Molecular theory of solvation and solvation dynamics of a classical ion in a dipolar liquid

A microscopic theory of equilibrium solvation and solvation dynamics of a classical, polar, solute molecule in dipolar solvent is presented. Density functional theory is used to explicitly calculate the polarization structure around a solvated ion. The calculated solvent polarization structure is different from the continuum model prediction in several respects. The value of the polarization at the surface of the ion is less than the continuum value. The solvent polarization also exhibits small oscillations in space near the ion. We show that, under certain approximations, our linear equilibrium theory reduces to the nonlocal electrostatic theory, with the dielectric function (c(k)) of the liquid now wave vector (k) dependent. It is further shown that the nonlocal electrostatic estimate of solvation energy, with a microscopic c(k), is close to the estimate of linearized equilibrium theories of polar liquids.
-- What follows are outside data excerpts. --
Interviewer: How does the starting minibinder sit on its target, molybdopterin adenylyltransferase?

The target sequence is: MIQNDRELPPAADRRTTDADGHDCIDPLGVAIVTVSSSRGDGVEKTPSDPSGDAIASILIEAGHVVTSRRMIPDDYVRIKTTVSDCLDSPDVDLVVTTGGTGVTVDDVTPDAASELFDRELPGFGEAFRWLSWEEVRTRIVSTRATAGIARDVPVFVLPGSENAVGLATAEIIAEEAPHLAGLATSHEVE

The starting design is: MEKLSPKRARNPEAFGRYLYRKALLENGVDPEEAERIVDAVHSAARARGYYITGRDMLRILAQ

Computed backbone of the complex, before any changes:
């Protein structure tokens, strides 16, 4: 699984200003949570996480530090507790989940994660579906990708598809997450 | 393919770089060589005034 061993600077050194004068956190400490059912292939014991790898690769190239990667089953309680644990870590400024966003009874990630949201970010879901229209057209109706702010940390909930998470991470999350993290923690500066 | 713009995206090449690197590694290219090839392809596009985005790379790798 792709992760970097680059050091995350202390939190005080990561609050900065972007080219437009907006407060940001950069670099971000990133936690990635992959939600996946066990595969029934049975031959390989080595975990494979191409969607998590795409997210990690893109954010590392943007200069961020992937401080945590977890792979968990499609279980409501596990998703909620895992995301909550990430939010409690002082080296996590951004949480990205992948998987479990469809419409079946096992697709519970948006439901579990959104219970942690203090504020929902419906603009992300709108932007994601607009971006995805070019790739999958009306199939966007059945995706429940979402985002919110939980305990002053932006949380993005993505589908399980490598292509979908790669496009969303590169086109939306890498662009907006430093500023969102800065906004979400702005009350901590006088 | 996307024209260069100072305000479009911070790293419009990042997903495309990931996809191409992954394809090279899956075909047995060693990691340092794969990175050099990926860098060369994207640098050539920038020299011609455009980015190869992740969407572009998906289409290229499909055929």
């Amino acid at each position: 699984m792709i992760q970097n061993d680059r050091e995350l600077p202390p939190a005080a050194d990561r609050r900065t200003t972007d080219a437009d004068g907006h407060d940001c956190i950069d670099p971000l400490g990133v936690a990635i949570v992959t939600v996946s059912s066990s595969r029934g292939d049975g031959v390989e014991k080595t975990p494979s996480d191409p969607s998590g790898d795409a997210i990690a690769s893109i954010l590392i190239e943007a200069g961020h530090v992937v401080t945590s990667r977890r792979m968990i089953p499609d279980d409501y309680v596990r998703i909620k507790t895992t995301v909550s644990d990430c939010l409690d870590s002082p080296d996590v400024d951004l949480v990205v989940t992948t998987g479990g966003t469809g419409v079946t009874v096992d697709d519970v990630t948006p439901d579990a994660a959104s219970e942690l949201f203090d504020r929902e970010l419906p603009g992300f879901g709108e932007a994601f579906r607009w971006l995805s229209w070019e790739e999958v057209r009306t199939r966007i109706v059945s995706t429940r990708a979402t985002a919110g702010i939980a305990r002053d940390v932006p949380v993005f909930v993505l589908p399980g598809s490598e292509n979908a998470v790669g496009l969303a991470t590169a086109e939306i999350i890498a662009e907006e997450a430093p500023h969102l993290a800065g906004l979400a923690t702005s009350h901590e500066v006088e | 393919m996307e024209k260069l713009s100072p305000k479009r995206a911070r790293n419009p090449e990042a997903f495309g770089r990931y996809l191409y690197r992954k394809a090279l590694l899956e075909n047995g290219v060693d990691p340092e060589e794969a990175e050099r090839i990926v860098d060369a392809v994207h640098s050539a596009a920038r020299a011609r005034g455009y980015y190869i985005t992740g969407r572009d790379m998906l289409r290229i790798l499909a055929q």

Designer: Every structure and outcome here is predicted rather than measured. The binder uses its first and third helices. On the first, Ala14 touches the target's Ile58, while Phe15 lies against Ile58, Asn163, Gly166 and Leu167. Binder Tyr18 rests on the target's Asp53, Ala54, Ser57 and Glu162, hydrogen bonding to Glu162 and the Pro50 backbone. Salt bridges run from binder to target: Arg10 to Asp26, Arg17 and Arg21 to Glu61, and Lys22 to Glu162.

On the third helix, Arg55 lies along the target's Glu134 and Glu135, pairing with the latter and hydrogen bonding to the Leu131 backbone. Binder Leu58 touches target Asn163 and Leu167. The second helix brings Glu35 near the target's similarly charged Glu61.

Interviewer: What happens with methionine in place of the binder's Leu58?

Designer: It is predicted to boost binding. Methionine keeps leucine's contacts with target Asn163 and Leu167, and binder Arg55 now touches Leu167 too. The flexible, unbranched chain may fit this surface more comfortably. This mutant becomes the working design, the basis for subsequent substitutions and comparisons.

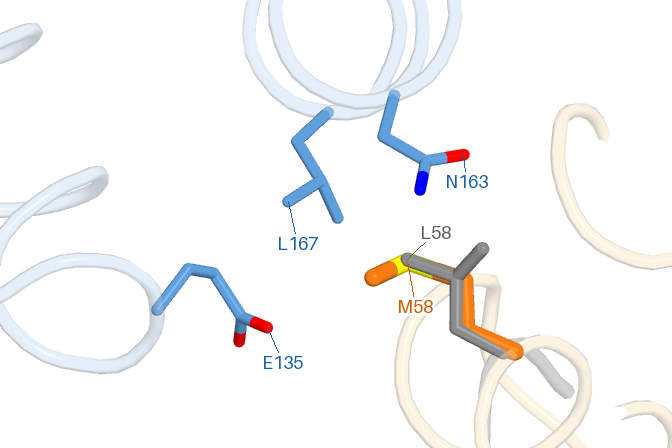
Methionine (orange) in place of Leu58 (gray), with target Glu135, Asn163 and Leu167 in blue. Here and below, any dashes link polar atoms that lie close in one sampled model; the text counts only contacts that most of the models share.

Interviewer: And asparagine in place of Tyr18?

The study of solvation dynamics is based on a generalized Smoluchowski equation with a mean-field force term to take into account the effects of intermolecular interactions. This study incorporates the local distortion of the solvent structure near the ion and also the effects of the translational modes of the solvent molecules.The latter contribution, if significant, can considerably accelerate the relaxation of solvent polarization and can even give rise to a long time decay that agrees with the continuum model prediction. The significance of these results is discussed.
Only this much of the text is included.